To determine the concentration of the barium ion (Ba²⁺) needed to precipitate BaF₂ from a solution that is 1.00 × 10⁻² M in fluoride ion (F⁻), we can use the solubility product constant (Ksp) for barium fluoride.
The balanced chemical equation for the precipitation reaction is:
BaF₂ (s) ↔ Ba²⁺ (aq) + 2F⁻ (aq)
According to the Ksp expression:
Ksp = [Ba²⁺] × [F⁻]²
We know the value of Ksp = 2.45 × 10⁻⁵, and the concentration of F⁻ is 1.00 × 10⁻² M.
Since the stoichiometry of the reaction shows that the concentration of Ba²⁺ is equal to the concentration of F⁻, we assume the concentration of Ba²⁺ is also x M.
Therefore, the Ksp expression can be rearranged to solve for x:
Ksp = x × (1.00 × 10⁻²)²
Substituting the known values:
2.45 × 10⁻⁵ = x × (1.00 × 10⁻²)²
Simplifying:
2.45 × 10⁻⁵ = x × 1.00 × 10⁻⁴
To solve for x (concentration of Ba²⁺), divide both sides by 1.00 × 10⁻⁴:
x = (2.45 × 10⁻⁵) / (1.00 × 10⁻⁴) = 0.245
Therefore, the concentration of the barium ion (Ba²⁺) that must be exceeded to precipitate BaF₂ from a solution that is 1.00 × 10⁻² M in fluoride ion (F⁻) is 0.245 M.
To determine the concentration of the barium ion, Ba^2+, required to precipitate BaF2 from a solution that is 1.00*10^-2M in fluoride ion, F-, we need to use the solubility product constant, Ksp, for barium fluoride.

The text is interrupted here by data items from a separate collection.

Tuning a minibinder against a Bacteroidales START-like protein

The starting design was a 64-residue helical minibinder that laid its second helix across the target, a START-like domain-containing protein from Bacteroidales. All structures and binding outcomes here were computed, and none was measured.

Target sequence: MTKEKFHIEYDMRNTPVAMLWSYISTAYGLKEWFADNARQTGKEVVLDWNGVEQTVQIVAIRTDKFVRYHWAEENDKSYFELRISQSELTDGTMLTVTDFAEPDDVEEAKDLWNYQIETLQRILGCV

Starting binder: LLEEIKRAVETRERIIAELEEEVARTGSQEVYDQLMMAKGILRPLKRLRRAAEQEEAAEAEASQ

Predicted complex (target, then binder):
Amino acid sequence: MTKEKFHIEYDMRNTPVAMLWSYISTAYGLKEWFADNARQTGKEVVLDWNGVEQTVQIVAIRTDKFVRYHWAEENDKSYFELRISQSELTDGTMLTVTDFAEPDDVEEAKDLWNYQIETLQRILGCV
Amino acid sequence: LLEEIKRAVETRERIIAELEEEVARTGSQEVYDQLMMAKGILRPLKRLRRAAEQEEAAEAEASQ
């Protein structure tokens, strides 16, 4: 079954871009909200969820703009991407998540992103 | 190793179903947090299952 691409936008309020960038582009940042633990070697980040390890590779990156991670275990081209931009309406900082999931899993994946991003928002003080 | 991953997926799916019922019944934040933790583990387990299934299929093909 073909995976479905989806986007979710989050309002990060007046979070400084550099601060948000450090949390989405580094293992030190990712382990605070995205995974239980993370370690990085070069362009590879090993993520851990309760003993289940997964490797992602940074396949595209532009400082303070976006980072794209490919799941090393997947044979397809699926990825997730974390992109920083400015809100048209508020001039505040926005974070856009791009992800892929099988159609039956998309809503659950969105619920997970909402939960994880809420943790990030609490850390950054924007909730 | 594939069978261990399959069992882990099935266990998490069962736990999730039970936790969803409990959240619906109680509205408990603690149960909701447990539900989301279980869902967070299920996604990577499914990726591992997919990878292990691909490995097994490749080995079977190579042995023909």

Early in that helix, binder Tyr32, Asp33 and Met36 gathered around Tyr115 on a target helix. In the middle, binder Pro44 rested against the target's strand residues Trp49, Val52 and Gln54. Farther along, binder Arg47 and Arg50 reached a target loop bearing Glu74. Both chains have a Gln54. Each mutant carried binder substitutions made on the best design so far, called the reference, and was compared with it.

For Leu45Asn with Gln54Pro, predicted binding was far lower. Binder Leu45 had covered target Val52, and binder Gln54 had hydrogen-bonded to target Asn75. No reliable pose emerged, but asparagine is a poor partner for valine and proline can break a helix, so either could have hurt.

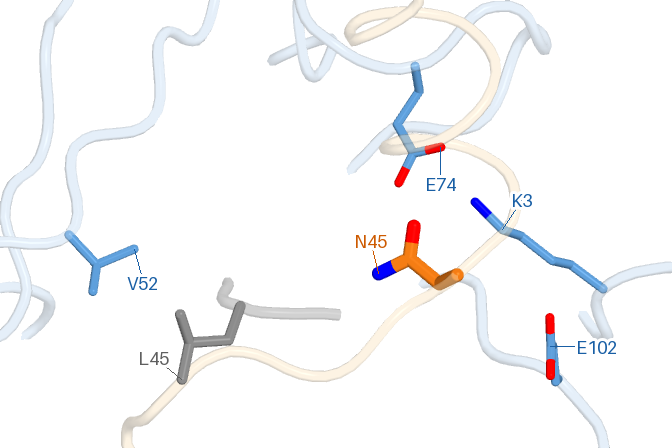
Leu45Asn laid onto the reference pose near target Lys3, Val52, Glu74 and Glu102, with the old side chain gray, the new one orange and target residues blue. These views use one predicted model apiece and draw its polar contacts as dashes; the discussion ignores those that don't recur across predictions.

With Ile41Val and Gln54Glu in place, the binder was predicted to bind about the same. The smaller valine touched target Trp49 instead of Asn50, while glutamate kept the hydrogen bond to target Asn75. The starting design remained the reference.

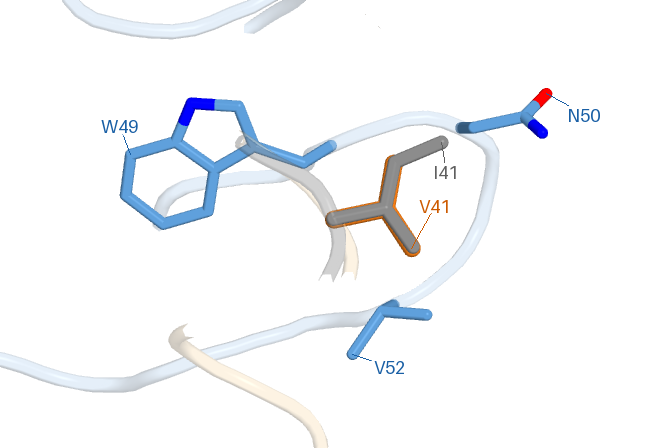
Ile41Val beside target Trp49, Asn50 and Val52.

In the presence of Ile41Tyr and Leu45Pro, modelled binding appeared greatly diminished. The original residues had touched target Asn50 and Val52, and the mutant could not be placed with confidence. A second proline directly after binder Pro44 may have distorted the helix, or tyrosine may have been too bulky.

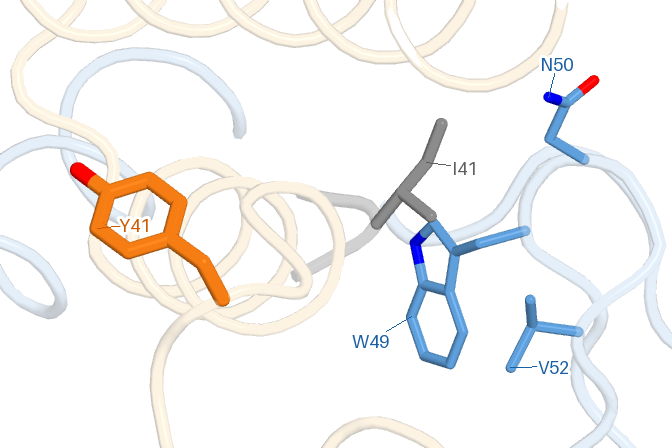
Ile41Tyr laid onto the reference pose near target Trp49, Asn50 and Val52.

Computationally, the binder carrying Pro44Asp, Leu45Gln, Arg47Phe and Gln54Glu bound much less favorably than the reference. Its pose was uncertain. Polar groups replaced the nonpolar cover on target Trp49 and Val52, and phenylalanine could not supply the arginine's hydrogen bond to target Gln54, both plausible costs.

The balanced equation for the dissociation of barium fluoride is:
BaF2(s) ⇌ Ba^2+(aq) + 2F^-(aq)
The Ksp expression for barium fluoride is:
Ksp = [Ba^2+][F^-]^2
Given:
Ksp = 2.45*10^-5
[F^-] = 1.00*10^-2 M
Let's substitute the given values into the Ksp expression and solve for [Ba^2+].

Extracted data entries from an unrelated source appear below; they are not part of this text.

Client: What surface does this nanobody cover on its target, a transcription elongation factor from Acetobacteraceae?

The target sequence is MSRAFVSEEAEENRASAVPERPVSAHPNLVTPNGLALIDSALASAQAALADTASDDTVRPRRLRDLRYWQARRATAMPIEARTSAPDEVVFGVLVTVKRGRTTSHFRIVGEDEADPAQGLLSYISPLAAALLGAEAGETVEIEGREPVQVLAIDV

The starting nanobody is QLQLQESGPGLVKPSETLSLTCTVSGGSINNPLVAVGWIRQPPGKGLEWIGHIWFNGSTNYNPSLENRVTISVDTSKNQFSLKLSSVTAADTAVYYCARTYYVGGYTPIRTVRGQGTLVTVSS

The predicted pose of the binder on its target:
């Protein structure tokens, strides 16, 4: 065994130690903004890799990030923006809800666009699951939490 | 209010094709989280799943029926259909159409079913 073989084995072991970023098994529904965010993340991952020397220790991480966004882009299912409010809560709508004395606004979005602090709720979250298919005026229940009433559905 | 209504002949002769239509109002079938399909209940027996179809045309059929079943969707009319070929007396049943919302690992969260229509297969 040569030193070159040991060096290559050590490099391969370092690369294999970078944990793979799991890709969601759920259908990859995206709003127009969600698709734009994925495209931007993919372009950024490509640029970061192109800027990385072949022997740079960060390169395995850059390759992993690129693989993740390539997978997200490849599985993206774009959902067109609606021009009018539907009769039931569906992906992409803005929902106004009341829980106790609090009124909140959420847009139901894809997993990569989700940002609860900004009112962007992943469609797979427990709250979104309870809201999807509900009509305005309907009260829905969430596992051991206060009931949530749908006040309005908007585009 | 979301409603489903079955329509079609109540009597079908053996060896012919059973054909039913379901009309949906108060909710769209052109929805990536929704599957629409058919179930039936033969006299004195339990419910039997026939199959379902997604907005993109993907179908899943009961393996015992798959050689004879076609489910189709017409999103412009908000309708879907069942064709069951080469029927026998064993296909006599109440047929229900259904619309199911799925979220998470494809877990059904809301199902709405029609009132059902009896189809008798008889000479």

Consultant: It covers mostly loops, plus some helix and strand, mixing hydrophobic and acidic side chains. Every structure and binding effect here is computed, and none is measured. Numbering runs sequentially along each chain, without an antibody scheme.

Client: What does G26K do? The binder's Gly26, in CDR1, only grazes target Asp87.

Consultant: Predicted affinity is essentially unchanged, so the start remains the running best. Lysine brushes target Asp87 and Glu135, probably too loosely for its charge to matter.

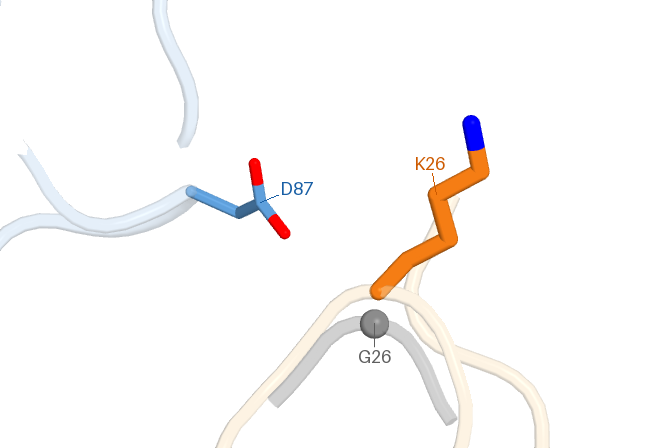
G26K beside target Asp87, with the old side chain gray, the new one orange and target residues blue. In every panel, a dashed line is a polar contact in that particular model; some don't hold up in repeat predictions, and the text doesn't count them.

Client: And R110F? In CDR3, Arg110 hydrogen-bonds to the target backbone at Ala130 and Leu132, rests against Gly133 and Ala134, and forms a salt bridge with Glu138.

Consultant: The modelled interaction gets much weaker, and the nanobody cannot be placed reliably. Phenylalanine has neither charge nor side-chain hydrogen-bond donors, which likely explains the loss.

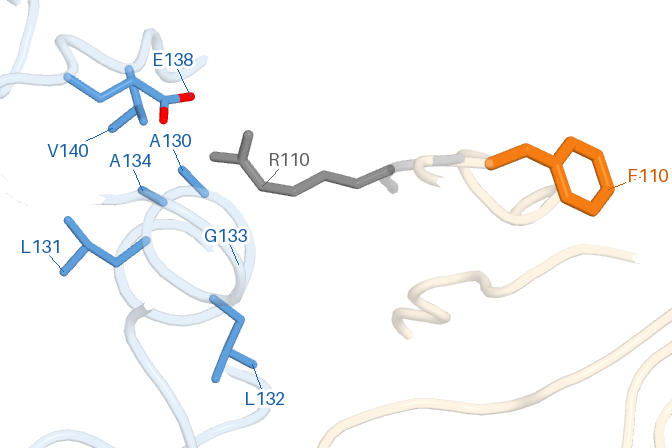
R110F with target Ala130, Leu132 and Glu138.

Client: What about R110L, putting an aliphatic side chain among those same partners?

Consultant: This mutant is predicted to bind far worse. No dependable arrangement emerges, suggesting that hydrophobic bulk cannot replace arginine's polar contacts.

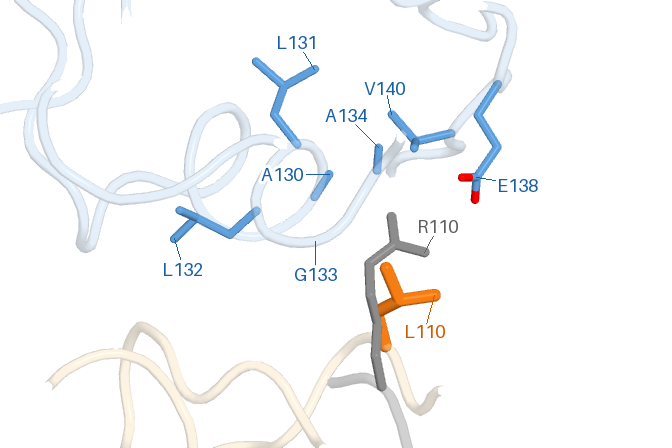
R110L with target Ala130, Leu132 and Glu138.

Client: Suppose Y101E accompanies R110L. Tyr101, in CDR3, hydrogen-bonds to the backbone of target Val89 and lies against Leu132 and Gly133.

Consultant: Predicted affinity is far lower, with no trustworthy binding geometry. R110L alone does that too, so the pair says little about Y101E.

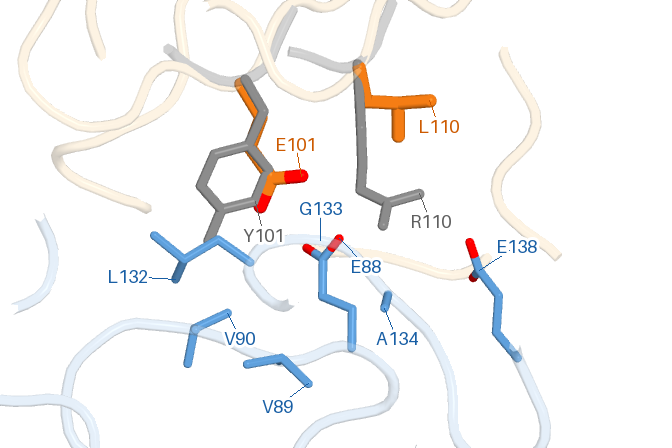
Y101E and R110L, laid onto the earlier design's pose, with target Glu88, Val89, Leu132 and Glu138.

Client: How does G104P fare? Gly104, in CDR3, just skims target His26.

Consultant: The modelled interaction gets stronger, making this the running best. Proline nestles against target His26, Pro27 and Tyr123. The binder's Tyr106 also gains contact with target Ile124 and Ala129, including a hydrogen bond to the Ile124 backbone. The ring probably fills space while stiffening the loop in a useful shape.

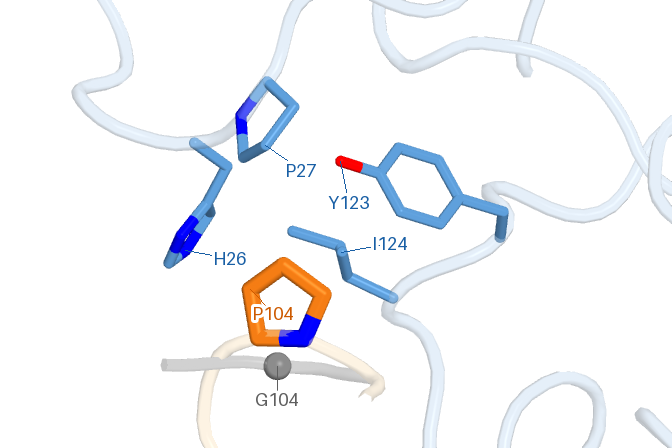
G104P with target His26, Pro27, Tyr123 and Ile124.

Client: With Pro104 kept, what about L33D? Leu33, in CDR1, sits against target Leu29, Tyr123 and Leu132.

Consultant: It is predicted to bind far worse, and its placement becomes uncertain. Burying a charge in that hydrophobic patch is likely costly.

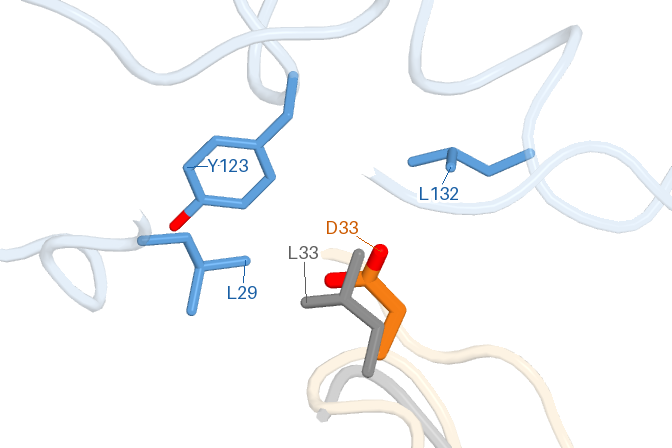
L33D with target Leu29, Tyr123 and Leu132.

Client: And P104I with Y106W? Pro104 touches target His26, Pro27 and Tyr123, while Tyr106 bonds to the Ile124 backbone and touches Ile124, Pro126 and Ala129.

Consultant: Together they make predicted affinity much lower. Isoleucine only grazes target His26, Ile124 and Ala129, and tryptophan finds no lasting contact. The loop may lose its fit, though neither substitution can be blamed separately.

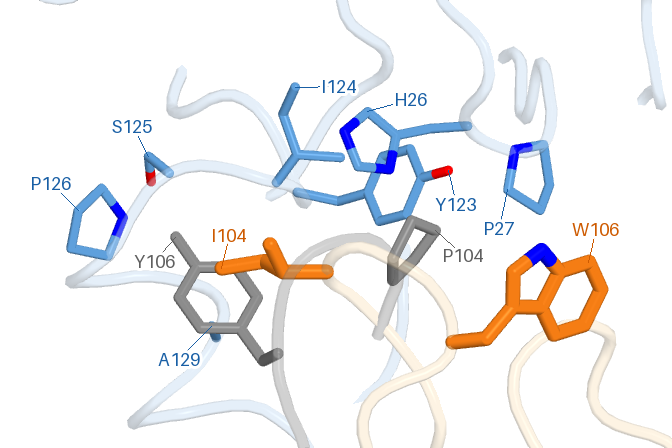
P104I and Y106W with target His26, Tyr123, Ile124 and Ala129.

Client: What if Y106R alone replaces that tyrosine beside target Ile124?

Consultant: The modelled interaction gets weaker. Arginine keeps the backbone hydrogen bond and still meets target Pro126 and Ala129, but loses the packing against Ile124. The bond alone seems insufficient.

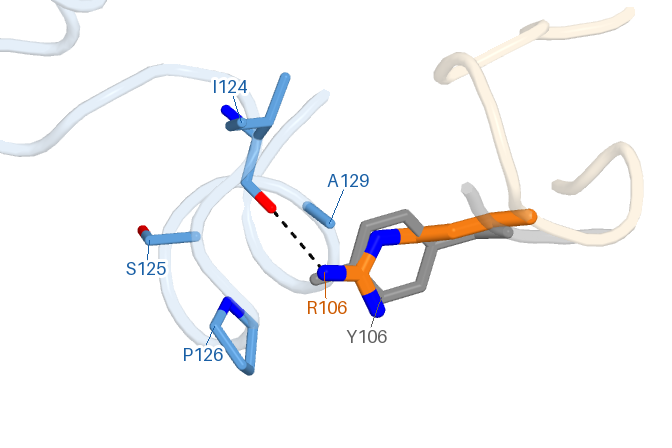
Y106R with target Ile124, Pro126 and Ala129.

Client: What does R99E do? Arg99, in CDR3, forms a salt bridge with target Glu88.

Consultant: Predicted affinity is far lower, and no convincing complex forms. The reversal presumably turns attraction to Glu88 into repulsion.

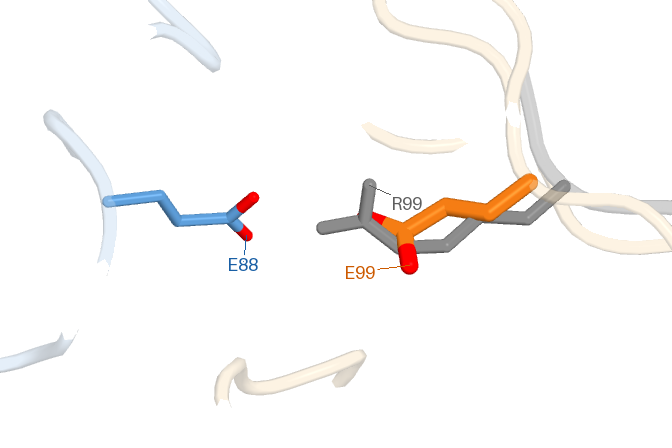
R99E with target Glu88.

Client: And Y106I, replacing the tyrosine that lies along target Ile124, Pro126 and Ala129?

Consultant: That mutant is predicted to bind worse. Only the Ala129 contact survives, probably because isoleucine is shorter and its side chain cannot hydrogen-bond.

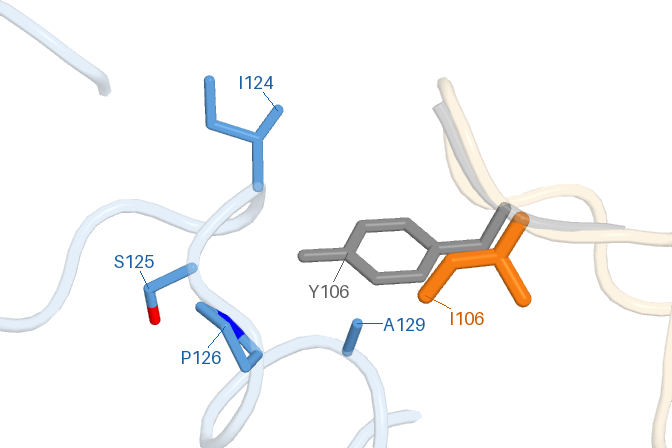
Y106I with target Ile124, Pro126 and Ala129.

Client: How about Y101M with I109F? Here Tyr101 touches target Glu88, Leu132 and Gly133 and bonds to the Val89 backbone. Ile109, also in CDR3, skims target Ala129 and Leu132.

2.45*10^-5 = [Ba^2+][1.00*10^-2]^2
Simplifying the equation:
2.45*10^-5 = [Ba^2+][1.00*10^-4]
Now, solve for [Ba^2+]:
[Ba^2+] = (2.45*10^-5)/(1.00*10^-4)
Calculating the value:
[Ba^2+] = 0.00245 or 2.45*10^-3 M
Therefore, the concentration of the barium ion, Ba^2+, must be at least 2.45*10^-3 M or 0.00245 M to exceed the solubility product constant and precipitate BaF2 from the solution.